- Date: 16–22 April
- Edition: 4th
- Draw: 32S / 16D
- Surface: Hard
- Location: Nanchang, China

Champions

Singles
- Quentin Halys

Doubles
- Gong Maoxin / Zhang Ze
| ATP Challenger China International – Nanchang |

= 2018 ATP Challenger China International – Nanchang =

The 2018 ATP Challenger China International – Nanchang was a professional tennis tournament played on hard courts. It was the fourth edition of the tournament which was part of the 2018 ATP Challenger Tour. It took place in Nanchang, China between 16 and 22 April 2018.

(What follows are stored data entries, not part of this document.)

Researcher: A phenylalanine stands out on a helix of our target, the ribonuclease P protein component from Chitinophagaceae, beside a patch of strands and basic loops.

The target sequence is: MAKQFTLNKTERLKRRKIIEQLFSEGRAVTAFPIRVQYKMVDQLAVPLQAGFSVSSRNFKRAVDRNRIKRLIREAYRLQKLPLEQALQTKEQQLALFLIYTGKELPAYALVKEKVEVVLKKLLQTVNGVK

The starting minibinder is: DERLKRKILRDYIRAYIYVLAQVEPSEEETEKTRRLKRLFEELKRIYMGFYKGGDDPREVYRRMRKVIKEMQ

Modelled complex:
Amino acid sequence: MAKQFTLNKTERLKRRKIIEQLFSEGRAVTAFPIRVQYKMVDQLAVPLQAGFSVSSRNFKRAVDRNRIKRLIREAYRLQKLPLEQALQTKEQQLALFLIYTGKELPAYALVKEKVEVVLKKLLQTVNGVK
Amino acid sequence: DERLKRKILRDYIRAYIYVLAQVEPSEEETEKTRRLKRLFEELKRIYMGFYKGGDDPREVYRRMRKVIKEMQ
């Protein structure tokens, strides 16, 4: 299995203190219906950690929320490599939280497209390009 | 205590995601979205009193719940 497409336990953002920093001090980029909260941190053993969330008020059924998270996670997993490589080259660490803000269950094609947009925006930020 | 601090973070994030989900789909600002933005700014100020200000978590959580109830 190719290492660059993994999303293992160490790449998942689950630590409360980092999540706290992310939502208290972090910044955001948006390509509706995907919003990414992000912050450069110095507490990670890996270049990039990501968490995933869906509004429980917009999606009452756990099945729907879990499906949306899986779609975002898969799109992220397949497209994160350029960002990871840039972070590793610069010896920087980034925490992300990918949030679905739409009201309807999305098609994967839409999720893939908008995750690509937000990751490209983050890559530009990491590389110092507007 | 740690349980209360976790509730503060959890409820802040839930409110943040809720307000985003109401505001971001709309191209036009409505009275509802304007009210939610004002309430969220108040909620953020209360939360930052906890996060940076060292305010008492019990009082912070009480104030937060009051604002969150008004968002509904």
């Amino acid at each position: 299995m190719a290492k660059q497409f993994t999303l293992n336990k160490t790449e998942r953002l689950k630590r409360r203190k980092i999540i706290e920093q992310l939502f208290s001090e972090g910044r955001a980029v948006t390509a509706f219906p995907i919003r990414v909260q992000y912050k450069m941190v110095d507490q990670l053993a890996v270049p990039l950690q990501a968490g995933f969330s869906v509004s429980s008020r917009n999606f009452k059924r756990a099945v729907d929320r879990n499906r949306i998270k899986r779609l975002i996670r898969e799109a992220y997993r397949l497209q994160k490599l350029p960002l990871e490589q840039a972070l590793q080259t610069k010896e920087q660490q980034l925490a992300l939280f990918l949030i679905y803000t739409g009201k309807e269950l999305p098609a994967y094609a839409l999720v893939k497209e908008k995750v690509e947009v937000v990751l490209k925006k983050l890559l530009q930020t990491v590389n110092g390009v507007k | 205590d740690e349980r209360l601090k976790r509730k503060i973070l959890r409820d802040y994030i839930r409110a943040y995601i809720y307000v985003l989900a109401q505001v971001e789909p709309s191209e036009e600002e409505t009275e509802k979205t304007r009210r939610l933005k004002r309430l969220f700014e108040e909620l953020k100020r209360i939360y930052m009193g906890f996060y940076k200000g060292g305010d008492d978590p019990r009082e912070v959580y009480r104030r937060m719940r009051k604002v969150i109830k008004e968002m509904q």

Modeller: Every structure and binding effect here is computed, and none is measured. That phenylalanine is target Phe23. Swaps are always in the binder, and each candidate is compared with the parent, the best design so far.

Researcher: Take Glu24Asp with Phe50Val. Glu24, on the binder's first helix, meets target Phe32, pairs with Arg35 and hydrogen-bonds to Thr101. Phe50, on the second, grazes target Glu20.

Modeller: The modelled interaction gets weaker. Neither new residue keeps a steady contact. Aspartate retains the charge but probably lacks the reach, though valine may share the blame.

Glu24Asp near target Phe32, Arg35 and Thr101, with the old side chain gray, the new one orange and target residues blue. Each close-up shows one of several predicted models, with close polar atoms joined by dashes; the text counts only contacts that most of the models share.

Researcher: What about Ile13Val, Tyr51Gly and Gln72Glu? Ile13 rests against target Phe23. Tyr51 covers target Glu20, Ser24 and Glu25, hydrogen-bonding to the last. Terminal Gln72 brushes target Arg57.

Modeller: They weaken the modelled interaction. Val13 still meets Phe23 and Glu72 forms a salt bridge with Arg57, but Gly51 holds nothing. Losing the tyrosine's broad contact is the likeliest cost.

==Singles main-draw entrants==

===Seeds===

| Country | Player | Rank^{1} | Seed |
|---|---|---|---|
| RUS | Evgeny Donskoy | 85 | 1 |
| AUS | Jordan Thompson | 99 | 2 |
| FRA | Quentin Halys | 116 | 3 |
| IND | Ramkumar Ramanathan | 133 | 4 |
| FRA | Calvin Hemery | 135 | 5 |
| JPN | Go Soeda | 153 | 6 |
| JPN | Tatsuma Ito | 155 | 7 |
| AUS | Alex Bolt | 179 | 8 |

- ^{1} Rankings are as of 9 April 2018.

===Other entrants===
The following players received wildcards into the singles main draw:
- CHN Gao Xin
- CHN He Yecong
- CHN Wu Yibing
- CHN Xia Zihao

The following players received entry from the qualifying draw:
- KOR Chung Yun-seong
- FRA Antoine Escoffier
- FRA Hugo Grenier
- JPN Shuichi Sekiguchi

The following player received entry as a lucky loser:
- IND Sasikumar Mukund

==Champions==

===Singles===

- FRA Quentin Halys def. FRA Calvin Hemery 6–3, 6–2.

===Doubles===

- CHN Gong Maoxin / CHN Zhang Ze def. PHI Ruben Gonzales / INA Christopher Rungkat 3–6, 7–6^{(9–7)}, [10–7].